Alcohol, nutrition and liver cancer: role of Toll-like receptor signaling

Abstract

This article reviews the evidence that ties the development of hepatocellular carcinoma (HCC) to the natural immune pro-inflammatory response to chronic liver disease, with a focus on the role of Toll-like receptor (TLR) signaling as the mechanism of liver stem cell/progenitor transformation to HCC. Two exemplary models of this phenomenon are reviewed in detail. One model applies chronic ethanol/lipopolysaccharide feeding to the activated TLR4 signaling pathway. The other applies chronic feeding of a carcinogenic drug, in which TLR2 and 4 signaling pathways are activated. In the drug-induced model, two major methyl donors, S-adenosylmethionine and betaine, prevent the upregulation of the TLR signaling pathways and abrogate the stem cell/progenitor proliferation response when fed with the carcinogenic drug. This observation supports a nutritional approach to liver cancer prevention and treatment. The observation that upregulation of the TLR signaling pathways leads to liver tumor formation gives evidence to the popular concept that the chronic pro-inflammatory response is an important mechanism of liver oncogenesis.

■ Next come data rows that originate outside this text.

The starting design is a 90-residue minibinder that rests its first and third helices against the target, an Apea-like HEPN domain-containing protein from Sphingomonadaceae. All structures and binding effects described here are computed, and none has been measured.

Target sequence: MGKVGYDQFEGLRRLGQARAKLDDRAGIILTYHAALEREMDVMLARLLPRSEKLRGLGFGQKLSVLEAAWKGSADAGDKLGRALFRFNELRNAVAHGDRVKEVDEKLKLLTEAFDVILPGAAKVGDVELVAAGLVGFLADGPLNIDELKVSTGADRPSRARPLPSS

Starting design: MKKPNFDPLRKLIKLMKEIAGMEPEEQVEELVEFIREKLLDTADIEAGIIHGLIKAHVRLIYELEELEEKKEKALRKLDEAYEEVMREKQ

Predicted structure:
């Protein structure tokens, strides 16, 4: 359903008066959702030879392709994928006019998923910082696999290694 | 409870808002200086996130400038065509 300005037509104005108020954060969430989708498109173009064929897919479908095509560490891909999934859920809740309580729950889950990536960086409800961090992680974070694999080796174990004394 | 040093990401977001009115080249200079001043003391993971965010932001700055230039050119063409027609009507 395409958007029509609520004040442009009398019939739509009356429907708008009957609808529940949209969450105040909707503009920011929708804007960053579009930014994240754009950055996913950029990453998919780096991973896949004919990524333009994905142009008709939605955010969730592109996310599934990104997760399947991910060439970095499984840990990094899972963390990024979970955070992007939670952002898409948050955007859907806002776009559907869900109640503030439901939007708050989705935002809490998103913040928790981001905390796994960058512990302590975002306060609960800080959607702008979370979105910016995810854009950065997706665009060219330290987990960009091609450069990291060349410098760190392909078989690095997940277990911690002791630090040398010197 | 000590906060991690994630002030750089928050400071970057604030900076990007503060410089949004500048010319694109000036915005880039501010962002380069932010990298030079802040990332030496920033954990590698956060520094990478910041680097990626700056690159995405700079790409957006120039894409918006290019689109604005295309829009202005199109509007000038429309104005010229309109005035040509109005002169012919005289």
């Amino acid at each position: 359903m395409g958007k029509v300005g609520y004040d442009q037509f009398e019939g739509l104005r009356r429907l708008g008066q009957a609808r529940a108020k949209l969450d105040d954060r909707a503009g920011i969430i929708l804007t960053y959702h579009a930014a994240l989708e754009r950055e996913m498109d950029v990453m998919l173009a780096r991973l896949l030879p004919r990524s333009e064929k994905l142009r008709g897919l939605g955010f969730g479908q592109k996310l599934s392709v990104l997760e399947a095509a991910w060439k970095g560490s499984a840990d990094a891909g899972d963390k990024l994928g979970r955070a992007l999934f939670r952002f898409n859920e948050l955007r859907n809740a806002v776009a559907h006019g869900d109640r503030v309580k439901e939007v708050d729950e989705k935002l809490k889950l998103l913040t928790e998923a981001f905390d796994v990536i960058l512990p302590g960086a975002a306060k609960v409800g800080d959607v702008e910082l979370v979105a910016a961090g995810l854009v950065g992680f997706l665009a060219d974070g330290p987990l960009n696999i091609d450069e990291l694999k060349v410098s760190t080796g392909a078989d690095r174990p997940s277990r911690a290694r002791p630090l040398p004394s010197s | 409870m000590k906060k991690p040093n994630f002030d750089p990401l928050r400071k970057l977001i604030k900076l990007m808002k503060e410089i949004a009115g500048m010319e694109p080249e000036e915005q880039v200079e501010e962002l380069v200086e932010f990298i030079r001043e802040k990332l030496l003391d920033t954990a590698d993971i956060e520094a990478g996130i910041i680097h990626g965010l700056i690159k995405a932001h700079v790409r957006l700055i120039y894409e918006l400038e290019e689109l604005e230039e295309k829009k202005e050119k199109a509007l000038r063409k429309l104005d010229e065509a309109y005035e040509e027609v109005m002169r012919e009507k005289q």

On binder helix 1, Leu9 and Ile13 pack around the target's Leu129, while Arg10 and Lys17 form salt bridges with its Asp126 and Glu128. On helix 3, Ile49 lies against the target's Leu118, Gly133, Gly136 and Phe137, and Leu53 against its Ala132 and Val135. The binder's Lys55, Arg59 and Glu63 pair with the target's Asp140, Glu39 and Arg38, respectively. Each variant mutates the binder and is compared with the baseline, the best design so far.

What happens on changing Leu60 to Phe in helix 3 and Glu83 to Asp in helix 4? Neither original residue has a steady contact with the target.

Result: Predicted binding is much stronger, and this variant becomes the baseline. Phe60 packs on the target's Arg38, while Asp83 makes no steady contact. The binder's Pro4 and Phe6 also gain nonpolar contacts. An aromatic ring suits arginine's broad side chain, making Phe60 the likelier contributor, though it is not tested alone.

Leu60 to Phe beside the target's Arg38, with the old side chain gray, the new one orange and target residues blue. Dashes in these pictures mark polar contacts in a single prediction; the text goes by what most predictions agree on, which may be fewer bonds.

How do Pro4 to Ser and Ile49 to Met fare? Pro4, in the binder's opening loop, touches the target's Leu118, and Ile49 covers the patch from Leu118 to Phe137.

It provides a nutritional approach, which could prevent HCC from developing in many chronic liver diseases.

Figure 1

Main relationship between Toll-like receptor (TLR)2 and 4, their adaptors, protein kinases, which are linked to them and downstream signaling effects[26]. LPS: Lipopolysaccharide; LBP: LPS binding protein; CD14: Cluster of differentiation 14; ERK: Extracellular signal-regulated kinase; JNK: Jun N-terminal kinase; NF-κB: Nuclear factor κB; AP-1: Activator protein 1; TNF: Tumor necrosis factor.